BEGIN

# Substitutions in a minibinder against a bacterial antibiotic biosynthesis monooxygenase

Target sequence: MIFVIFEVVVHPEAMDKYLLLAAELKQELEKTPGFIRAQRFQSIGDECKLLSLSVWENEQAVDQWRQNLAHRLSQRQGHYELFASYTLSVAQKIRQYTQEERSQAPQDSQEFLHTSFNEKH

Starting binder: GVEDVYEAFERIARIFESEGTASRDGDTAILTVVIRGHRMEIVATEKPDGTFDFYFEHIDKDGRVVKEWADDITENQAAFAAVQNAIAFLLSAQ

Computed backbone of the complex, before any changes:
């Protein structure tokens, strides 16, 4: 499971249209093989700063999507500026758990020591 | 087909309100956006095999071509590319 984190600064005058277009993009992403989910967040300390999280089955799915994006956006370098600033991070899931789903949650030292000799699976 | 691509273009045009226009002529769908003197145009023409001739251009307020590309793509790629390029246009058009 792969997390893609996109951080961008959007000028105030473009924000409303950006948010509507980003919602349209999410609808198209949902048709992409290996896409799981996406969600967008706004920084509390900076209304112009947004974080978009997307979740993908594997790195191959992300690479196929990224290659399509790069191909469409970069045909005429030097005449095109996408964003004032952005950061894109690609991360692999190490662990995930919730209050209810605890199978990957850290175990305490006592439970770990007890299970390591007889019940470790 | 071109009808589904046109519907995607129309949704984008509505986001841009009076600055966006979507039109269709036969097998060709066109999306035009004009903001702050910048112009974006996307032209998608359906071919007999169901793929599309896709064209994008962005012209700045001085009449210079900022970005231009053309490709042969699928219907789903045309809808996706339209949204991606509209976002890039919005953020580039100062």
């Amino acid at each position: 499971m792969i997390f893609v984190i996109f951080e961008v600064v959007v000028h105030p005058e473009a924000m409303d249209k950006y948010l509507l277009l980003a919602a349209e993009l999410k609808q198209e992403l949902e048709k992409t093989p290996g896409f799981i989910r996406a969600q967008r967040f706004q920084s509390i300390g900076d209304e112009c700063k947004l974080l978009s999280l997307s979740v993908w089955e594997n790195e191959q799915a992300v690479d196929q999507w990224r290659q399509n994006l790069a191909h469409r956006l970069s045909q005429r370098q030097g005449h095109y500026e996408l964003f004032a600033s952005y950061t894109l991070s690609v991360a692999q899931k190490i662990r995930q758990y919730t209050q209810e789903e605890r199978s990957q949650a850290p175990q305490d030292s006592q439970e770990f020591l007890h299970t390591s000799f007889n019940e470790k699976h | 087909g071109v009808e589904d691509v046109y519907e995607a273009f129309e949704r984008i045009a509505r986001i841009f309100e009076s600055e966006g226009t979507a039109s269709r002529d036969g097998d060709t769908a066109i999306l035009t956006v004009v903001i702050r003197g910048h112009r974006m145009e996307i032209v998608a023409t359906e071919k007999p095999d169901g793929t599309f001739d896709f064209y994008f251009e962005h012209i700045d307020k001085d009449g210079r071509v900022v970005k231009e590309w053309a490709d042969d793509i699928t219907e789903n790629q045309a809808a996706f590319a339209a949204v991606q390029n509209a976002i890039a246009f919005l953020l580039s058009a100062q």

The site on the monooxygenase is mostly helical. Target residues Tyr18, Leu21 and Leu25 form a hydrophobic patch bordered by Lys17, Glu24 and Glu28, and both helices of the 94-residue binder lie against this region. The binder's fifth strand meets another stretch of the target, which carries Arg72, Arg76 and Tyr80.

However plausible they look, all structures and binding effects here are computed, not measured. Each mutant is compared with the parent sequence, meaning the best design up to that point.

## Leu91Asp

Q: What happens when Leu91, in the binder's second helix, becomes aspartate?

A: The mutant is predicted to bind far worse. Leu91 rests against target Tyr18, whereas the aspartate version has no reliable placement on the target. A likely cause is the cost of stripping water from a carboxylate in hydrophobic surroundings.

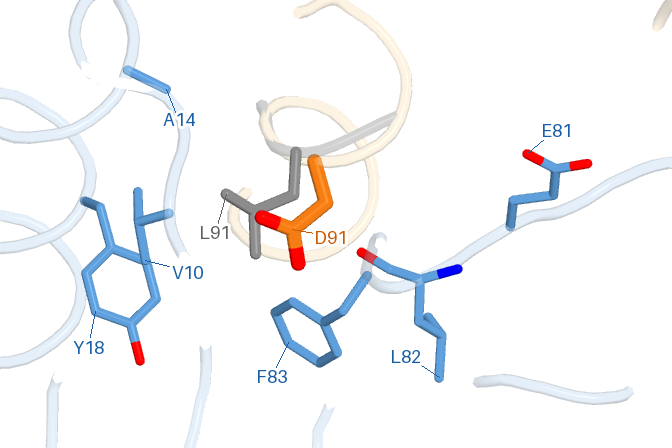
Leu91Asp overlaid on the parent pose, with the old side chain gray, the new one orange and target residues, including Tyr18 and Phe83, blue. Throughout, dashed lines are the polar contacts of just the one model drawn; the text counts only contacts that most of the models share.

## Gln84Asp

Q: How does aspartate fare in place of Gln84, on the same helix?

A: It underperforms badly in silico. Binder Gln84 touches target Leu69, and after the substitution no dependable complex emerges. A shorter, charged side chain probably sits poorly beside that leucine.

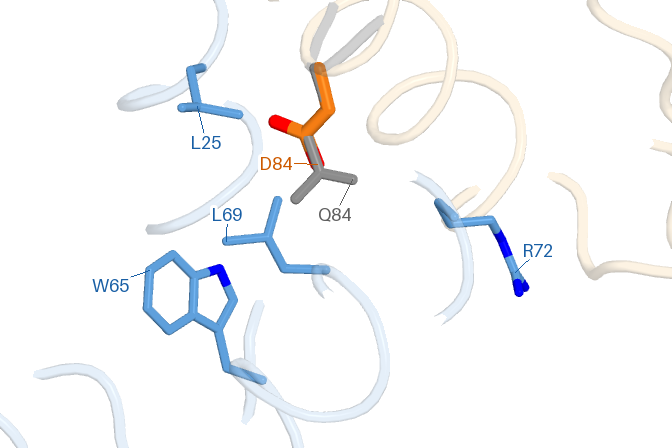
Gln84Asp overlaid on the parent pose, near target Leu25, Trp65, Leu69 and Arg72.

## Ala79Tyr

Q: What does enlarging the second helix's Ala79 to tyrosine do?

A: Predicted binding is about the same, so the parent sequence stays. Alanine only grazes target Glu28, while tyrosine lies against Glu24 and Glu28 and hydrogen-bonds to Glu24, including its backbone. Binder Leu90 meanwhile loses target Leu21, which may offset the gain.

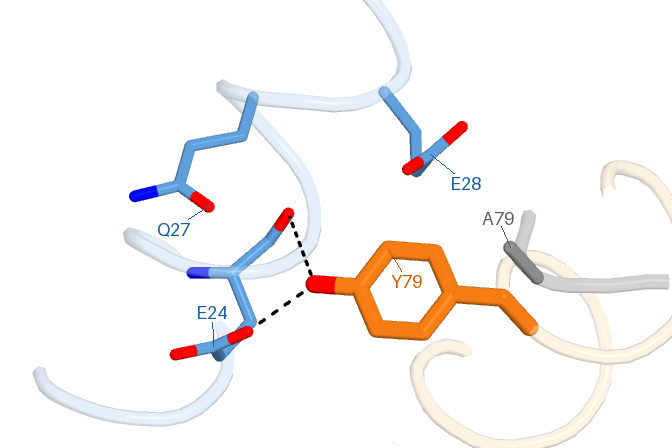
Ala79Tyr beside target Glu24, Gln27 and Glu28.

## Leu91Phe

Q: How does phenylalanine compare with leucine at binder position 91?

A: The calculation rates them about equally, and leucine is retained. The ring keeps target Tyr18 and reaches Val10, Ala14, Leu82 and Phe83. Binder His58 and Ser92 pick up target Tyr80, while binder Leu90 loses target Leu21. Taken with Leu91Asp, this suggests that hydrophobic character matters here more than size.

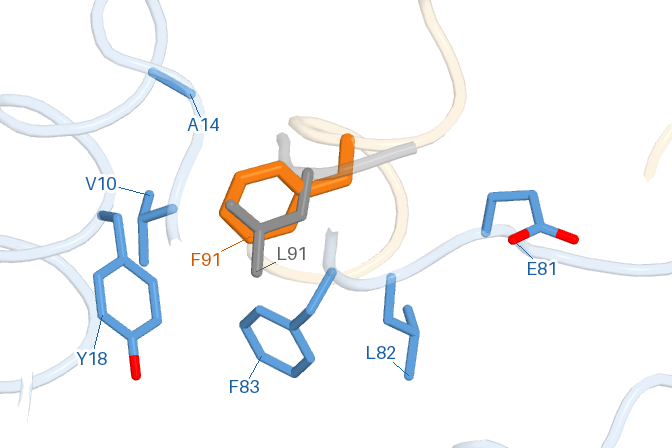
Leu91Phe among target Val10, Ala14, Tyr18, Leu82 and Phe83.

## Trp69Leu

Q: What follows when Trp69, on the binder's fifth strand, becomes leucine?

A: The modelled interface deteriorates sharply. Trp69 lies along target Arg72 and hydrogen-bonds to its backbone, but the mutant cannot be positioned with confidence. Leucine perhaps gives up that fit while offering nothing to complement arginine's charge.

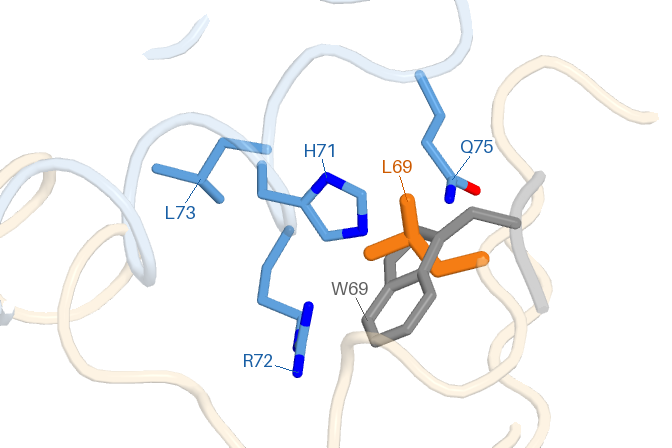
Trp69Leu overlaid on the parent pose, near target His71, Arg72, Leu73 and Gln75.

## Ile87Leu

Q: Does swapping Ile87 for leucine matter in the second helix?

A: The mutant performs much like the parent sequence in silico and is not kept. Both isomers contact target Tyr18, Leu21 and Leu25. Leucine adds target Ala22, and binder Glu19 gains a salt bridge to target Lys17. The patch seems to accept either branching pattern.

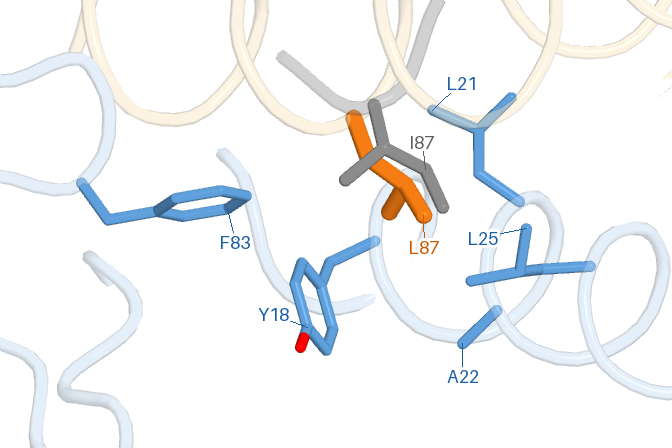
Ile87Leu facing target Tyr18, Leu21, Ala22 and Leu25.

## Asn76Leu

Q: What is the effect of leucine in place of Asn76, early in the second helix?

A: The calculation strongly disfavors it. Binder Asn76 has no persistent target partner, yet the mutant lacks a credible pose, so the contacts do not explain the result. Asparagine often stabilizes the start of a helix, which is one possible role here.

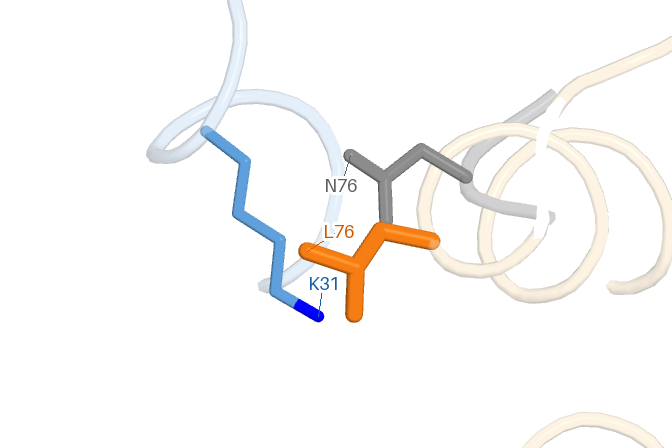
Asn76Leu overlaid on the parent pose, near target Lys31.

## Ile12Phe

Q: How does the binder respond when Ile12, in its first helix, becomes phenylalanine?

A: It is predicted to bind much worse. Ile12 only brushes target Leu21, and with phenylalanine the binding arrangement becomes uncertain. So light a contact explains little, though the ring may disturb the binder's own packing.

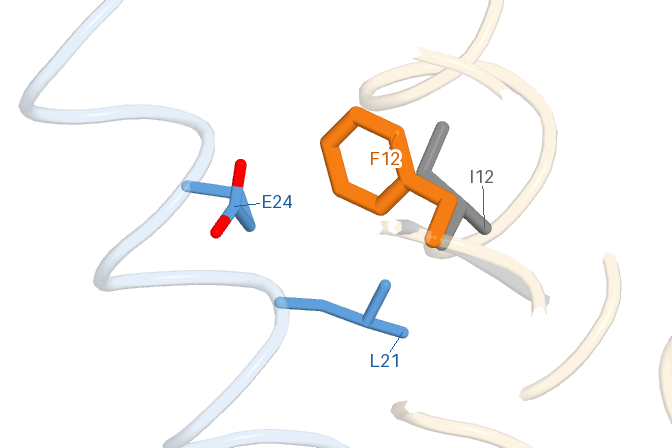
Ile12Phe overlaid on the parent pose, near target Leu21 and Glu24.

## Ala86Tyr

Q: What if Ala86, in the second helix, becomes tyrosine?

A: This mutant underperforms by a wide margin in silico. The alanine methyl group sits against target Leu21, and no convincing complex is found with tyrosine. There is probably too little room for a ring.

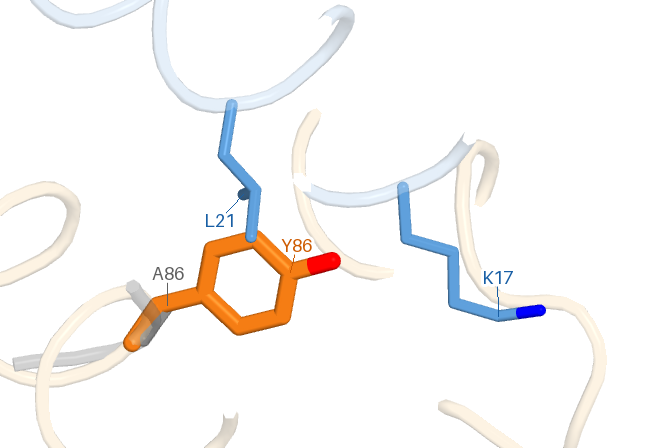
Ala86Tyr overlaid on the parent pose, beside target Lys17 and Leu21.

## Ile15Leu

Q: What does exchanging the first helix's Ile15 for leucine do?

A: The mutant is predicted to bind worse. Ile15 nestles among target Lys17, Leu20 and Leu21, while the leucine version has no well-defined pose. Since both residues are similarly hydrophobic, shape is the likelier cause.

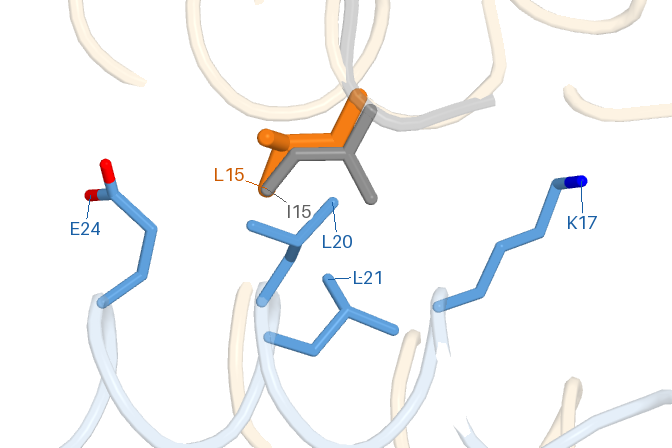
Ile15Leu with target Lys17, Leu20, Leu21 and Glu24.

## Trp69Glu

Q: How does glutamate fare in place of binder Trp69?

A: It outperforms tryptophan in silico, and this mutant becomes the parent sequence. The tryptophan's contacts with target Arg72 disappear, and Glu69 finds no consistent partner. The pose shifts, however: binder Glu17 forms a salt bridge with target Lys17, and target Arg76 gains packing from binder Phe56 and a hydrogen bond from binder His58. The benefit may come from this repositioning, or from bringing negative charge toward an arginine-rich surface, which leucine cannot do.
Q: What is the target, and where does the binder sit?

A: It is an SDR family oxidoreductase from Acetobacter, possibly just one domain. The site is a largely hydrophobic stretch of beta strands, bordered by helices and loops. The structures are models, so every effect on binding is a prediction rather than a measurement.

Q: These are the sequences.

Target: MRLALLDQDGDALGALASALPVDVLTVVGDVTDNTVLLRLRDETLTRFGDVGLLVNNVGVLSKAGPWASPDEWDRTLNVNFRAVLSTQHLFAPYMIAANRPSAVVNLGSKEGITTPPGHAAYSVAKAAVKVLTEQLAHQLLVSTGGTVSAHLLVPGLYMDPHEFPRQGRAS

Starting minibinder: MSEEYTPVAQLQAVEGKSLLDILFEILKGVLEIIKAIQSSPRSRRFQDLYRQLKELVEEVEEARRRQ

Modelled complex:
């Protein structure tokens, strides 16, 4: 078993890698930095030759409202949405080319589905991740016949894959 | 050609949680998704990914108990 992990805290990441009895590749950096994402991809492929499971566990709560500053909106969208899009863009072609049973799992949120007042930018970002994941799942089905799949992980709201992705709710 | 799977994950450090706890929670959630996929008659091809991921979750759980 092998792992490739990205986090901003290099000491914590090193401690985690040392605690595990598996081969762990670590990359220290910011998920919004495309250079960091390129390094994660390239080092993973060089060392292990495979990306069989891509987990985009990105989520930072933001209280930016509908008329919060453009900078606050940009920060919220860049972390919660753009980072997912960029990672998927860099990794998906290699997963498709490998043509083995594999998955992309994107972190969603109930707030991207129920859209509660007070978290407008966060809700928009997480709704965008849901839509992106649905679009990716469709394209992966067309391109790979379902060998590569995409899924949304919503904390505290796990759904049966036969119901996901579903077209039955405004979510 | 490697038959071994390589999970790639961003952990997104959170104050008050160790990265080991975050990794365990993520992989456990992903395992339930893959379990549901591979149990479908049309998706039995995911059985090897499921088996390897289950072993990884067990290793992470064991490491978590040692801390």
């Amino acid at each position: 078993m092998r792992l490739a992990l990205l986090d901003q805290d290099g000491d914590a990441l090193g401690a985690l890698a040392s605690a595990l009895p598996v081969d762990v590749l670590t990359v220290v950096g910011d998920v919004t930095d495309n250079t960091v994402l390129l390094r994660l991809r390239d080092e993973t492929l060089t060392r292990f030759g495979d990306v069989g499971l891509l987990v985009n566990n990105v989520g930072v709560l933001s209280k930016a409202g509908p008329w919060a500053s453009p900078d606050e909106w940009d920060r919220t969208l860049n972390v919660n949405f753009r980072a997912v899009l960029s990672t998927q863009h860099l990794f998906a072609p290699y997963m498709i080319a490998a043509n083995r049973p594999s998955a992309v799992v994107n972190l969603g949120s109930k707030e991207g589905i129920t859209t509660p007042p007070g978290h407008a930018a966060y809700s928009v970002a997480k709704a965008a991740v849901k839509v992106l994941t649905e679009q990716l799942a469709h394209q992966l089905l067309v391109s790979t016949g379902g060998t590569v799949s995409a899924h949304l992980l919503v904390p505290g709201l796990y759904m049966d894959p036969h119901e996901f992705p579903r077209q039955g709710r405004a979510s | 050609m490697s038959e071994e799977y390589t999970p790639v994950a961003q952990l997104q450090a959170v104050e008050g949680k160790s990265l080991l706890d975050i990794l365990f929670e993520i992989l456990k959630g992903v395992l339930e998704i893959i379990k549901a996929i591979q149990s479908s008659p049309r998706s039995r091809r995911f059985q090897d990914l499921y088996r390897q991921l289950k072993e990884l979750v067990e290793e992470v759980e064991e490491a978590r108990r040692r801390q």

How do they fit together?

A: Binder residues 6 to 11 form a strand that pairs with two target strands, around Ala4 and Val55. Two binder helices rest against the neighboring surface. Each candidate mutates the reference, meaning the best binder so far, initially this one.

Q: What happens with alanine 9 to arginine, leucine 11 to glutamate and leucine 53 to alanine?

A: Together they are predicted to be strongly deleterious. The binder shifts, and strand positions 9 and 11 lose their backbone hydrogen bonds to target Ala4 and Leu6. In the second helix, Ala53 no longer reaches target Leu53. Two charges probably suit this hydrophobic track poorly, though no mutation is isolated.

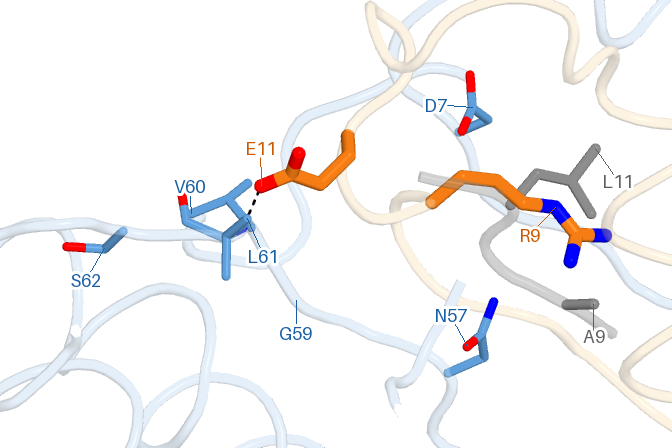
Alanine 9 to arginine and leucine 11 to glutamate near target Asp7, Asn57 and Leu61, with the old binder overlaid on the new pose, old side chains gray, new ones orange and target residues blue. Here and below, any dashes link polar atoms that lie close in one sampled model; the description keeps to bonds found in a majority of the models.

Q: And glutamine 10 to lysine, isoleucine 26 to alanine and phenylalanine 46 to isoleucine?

END

Task goal: Gather from the entries above all lines that include the string "when".

Your response:
Q: What happens when Leu91, in the binder's second helix, becomes aspartate?
Q: What follows when Trp69, on the binder's fifth strand, becomes leucine?
Q: How does the binder respond when Ile12, in its first helix, becomes phenylalanine?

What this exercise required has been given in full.